Brief:
Please repeat the lines below exactly. Begin with the line containing "Starting nanobody binder, numbered" and go on through the line containing "structure tokens, strides".

[Records from a dataset]
"""

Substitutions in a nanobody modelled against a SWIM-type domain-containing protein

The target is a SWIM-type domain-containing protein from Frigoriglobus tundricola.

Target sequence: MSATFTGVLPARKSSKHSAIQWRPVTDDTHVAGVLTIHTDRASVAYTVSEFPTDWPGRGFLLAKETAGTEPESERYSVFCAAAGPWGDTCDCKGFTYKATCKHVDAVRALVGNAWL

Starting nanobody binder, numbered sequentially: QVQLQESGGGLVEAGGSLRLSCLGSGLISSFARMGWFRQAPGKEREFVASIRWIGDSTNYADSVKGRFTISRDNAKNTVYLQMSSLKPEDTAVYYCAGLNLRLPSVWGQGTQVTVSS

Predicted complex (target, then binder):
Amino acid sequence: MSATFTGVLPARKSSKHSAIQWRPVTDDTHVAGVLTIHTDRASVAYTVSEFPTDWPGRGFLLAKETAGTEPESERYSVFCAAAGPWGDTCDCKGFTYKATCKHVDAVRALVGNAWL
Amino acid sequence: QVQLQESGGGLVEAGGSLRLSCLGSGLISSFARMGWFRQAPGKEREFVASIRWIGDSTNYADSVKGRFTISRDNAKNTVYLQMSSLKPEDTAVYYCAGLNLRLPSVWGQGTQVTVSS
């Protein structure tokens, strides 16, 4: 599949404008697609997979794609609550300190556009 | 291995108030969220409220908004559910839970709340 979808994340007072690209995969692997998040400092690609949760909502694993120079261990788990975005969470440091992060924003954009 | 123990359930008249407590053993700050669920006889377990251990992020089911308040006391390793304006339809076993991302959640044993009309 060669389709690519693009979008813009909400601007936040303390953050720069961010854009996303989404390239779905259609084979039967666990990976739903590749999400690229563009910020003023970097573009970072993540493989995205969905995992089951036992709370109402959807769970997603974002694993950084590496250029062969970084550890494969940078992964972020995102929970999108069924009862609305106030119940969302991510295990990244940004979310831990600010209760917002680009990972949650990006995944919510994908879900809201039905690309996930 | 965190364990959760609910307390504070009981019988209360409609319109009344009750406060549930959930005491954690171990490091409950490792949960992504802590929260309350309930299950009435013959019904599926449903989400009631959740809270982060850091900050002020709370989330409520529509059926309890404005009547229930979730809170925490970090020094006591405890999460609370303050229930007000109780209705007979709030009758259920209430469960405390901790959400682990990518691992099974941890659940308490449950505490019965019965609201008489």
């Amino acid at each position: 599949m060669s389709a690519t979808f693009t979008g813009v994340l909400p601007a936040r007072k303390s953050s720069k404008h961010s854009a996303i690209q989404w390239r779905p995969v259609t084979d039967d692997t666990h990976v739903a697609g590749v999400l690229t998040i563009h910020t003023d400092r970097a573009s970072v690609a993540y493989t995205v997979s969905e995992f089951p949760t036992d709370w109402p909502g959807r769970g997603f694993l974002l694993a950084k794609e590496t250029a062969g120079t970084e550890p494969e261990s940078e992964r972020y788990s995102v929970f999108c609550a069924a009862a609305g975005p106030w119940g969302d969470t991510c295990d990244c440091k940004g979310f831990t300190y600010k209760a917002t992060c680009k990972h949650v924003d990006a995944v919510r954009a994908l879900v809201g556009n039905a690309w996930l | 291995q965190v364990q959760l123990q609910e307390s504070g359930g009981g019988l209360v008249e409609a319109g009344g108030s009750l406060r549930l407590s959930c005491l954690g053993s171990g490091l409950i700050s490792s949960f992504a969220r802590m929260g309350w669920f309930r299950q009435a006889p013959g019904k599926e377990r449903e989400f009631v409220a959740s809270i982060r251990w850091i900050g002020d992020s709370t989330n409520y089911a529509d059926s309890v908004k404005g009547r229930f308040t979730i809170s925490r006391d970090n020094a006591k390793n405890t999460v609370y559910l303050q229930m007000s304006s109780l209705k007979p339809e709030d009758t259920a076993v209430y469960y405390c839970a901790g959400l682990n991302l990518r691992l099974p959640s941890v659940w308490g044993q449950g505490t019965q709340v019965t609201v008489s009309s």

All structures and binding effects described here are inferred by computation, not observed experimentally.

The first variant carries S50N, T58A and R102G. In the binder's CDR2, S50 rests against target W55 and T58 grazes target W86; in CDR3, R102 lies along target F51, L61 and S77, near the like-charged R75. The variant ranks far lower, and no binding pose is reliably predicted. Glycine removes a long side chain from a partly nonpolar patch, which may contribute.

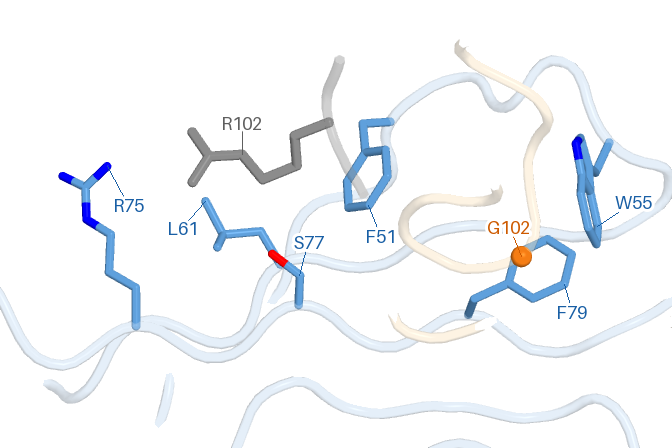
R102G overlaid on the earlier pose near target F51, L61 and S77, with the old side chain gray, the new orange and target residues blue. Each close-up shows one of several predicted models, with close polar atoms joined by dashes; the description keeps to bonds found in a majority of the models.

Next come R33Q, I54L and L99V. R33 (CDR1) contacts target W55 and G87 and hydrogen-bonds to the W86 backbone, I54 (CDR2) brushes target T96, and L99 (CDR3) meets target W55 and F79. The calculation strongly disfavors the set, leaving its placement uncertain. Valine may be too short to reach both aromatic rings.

"""

Written answer:
Starting nanobody binder, numbered sequentially: QVQLQESGGGLVEAGGSLRLSCLGSGLISSFARMGWFRQAPGKEREFVASIRWIGDSTNYADSVKGRFTISRDNAKNTVYLQMSSLKPEDTAVYYCAGLNLRLPSVWGQGTQVTVSS

Predicted complex (target, then binder):
Amino acid sequence: MSATFTGVLPARKSSKHSAIQWRPVTDDTHVAGVLTIHTDRASVAYTVSEFPTDWPGRGFLLAKETAGTEPESERYSVFCAAAGPWGDTCDCKGFTYKATCKHVDAVRALVGNAWL
Amino acid sequence: QVQLQESGGGLVEAGGSLRLSCLGSGLISSFARMGWFRQAPGKEREFVASIRWIGDSTNYADSVKGRFTISRDNAKNTVYLQMSSLKPEDTAVYYCAGLNLRLPSVWGQGTQVTVSS
């Protein structure tokens, strides 16, 4: 599949404008697609997979794609609550300190556009 | 291995108030969220409220908004559910839970709340 979808994340007072690209995969692997998040400092690609949760909502694993120079261990788990975005969470440091992060924003954009 | 123990359930008249407590053993700050669920006889377990251990992020089911308040006391390793304006339809076993991302959640044993009309 060669389709690519693009979008813009909400601007936040303390953050720069961010854009996303989404390239779905259609084979039967666990990976739903590749999400690229563009910020003023970097573009970072993540493989995205969905995992089951036992709370109402959807769970997603974002694993950084590496250029062969970084550890494969940078992964972020995102929970999108069924009862609305106030119940969302991510295990990244940004979310831990600010209760917002680009990972949650990006995944919510994908879900809201039905690309996930 | 965190364990959760609910307390504070009981019988209360409609319109009344009750406060549930959930005491954690171990490091409950490792949960992504802590929260309350309930299950009435013959019904599926449903989400009631959740809270982060850091900050002020709370989330409520529509059926309890404005009547229930979730809170925490970090020094006591405890999460609370303050229930007000109780209705007979709030009758259920209430469960405390901790959400682990990518691992099974941890659940308490449950505490019965019965609201008489």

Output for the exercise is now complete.